Task goal → The data below should be restated word for word, with every picture omitted.

[Dataset entries]
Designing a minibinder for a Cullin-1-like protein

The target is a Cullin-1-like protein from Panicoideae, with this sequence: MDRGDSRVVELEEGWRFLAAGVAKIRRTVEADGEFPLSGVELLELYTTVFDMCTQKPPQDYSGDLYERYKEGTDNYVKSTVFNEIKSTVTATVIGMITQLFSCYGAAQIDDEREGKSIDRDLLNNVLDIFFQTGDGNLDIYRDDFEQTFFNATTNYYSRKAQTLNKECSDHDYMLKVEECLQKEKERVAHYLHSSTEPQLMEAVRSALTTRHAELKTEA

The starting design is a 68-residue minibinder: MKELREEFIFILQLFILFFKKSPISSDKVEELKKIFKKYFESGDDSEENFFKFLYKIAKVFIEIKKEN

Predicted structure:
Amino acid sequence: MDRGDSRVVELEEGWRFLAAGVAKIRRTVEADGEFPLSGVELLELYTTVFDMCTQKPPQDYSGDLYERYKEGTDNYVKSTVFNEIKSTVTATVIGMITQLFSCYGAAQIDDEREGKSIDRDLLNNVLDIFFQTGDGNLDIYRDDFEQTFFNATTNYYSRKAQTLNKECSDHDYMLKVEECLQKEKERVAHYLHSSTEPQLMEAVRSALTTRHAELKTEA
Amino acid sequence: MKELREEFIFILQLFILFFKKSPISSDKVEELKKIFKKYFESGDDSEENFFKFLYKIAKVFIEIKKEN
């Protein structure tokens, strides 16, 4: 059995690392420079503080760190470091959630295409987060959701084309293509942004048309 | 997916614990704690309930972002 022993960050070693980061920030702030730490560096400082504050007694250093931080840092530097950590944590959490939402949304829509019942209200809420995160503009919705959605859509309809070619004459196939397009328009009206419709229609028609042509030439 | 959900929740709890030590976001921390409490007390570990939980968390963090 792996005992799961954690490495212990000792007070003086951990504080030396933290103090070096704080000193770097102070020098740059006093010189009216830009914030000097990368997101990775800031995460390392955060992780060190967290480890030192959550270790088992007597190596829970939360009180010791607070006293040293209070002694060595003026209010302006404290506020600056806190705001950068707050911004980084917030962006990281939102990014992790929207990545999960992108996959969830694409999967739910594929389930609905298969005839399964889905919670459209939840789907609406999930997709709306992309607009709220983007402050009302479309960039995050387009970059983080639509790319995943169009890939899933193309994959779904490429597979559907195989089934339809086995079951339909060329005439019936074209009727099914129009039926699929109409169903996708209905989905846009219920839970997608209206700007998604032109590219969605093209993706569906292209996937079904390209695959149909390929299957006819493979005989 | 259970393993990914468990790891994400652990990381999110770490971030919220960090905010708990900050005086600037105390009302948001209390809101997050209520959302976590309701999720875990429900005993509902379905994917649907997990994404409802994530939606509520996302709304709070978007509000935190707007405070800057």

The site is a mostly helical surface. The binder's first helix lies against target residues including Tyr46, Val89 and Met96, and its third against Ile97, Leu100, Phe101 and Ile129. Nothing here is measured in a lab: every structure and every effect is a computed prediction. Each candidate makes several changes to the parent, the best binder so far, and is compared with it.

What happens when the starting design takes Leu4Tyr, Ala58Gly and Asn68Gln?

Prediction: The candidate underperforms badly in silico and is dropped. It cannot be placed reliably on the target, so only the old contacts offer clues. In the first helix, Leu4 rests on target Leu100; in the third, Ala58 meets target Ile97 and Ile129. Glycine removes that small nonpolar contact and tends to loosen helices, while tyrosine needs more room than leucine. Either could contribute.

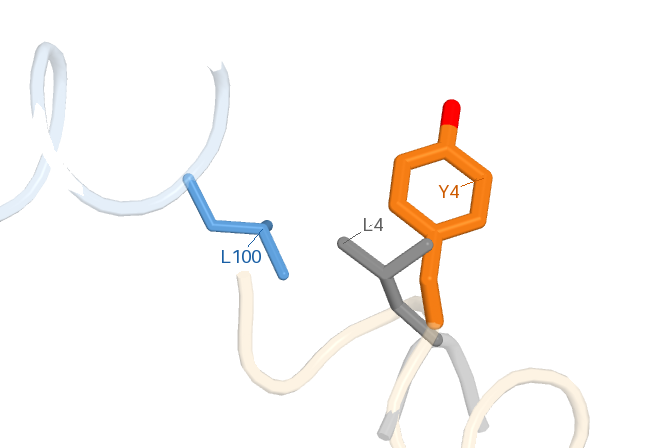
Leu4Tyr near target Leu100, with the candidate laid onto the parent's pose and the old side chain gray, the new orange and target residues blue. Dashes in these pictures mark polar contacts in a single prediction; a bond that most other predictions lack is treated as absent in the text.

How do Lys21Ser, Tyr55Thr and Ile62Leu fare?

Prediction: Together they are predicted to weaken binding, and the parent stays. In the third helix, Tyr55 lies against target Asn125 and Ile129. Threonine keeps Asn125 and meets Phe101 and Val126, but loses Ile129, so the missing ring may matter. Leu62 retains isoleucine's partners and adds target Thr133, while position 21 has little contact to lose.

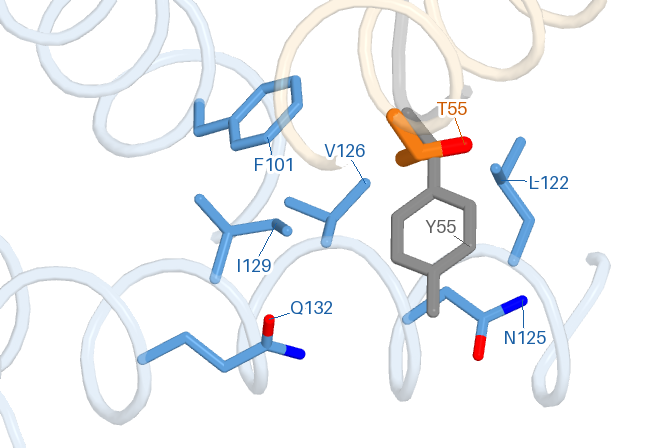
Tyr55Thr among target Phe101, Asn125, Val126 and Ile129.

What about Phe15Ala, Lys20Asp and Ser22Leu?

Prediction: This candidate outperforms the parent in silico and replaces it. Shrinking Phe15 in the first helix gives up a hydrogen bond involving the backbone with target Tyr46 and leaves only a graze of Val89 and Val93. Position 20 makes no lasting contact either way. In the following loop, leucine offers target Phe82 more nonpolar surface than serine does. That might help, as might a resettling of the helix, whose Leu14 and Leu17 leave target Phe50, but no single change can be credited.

Exercise response →
Designing a minibinder for a Cullin-1-like protein

The target is a Cullin-1-like protein from Panicoideae, with this sequence: MDRGDSRVVELEEGWRFLAAGVAKIRRTVEADGEFPLSGVELLELYTTVFDMCTQKPPQDYSGDLYERYKEGTDNYVKSTVFNEIKSTVTATVIGMITQLFSCYGAAQIDDEREGKSIDRDLLNNVLDIFFQTGDGNLDIYRDDFEQTFFNATTNYYSRKAQTLNKECSDHDYMLKVEECLQKEKERVAHYLHSSTEPQLMEAVRSALTTRHAELKTEA

The starting design is a 68-residue minibinder: MKELREEFIFILQLFILFFKKSPISSDKVEELKKIFKKYFESGDDSEENFFKFLYKIAKVFIEIKKEN

Predicted structure:
Amino acid sequence: MDRGDSRVVELEEGWRFLAAGVAKIRRTVEADGEFPLSGVELLELYTTVFDMCTQKPPQDYSGDLYERYKEGTDNYVKSTVFNEIKSTVTATVIGMITQLFSCYGAAQIDDEREGKSIDRDLLNNVLDIFFQTGDGNLDIYRDDFEQTFFNATTNYYSRKAQTLNKECSDHDYMLKVEECLQKEKERVAHYLHSSTEPQLMEAVRSALTTRHAELKTEA
Amino acid sequence: MKELREEFIFILQLFILFFKKSPISSDKVEELKKIFKKYFESGDDSEENFFKFLYKIAKVFIEIKKEN
């Protein structure tokens, strides 16, 4: 059995690392420079503080760190470091959630295409987060959701084309293509942004048309 | 997916614990704690309930972002 022993960050070693980061920030702030730490560096400082504050007694250093931080840092530097950590944590959490939402949304829509019942209200809420995160503009919705959605859509309809070619004459196939397009328009009206419709229609028609042509030439 | 959900929740709890030590976001921390409490007390570990939980968390963090 792996005992799961954690490495212990000792007070003086951990504080030396933290103090070096704080000193770097102070020098740059006093010189009216830009914030000097990368997101990775800031995460390392955060992780060190967290480890030192959550270790088992007597190596829970939360009180010791607070006293040293209070002694060595003026209010302006404290506020600056806190705001950068707050911004980084917030962006990281939102990014992790929207990545999960992108996959969830694409999967739910594929389930609905298969005839399964889905919670459209939840789907609406999930997709709306992309607009709220983007402050009302479309960039995050387009970059983080639509790319995943169009890939899933193309994959779904490429597979559907195989089934339809086995079951339909060329005439019936074209009727099914129009039926699929109409169903996708209905989905846009219920839970997608209206700007998604032109590219969605093209993706569906292209996937079904390209695959149909390929299957006819493979005989 | 259970393993990914468990790891994400652990990381999110770490971030919220960090905010708990900050005086600037105390009302948001209390809101997050209520959302976590309701999720875990429900005993509902379905994917649907997990994404409802994530939606509520996302709304709070978007509000935190707007405070800057």

The site is a mostly helical surface. The binder's first helix lies against target residues including Tyr46, Val89 and Met96, and its third against Ile97, Leu100, Phe101 and Ile129. Nothing here is measured in a lab: every structure and every effect is a computed prediction. Each candidate makes several changes to the parent, the best binder so far, and is compared with it.

What happens when the starting design takes Leu4Tyr, Ala58Gly and Asn68Gln?

Prediction: The candidate underperforms badly in silico and is dropped. It cannot be placed reliably on the target, so only the old contacts offer clues. In the first helix, Leu4 rests on target Leu100; in the third, Ala58 meets target Ile97 and Ile129. Glycine removes that small nonpolar contact and tends to loosen helices, while tyrosine needs more room than leucine. Either could contribute.

Leu4Tyr near target Leu100, with the candidate laid onto the parent's pose and the old side chain gray, the new orange and target residues blue. Dashes in these pictures mark polar contacts in a single prediction; a bond that most other predictions lack is treated as absent in the text.

How do Lys21Ser, Tyr55Thr and Ile62Leu fare?

Prediction: Together they are predicted to weaken binding, and the parent stays. In the third helix, Tyr55 lies against target Asn125 and Ile129. Threonine keeps Asn125 and meets Phe101 and Val126, but loses Ile129, so the missing ring may matter. Leu62 retains isoleucine's partners and adds target Thr133, while position 21 has little contact to lose.

Tyr55Thr among target Phe101, Asn125, Val126 and Ile129.

What about Phe15Ala, Lys20Asp and Ser22Leu?

Prediction: This candidate outperforms the parent in silico and replaces it. Shrinking Phe15 in the first helix gives up a hydrogen bond involving the backbone with target Tyr46 and leaves only a graze of Val89 and Val93. Position 20 makes no lasting contact either way. In the following loop, leucine offers target Phe82 more nonpolar surface than serine does. That might help, as might a resettling of the helix, whose Leu14 and Leu17 leave target Phe50, but no single change can be credited.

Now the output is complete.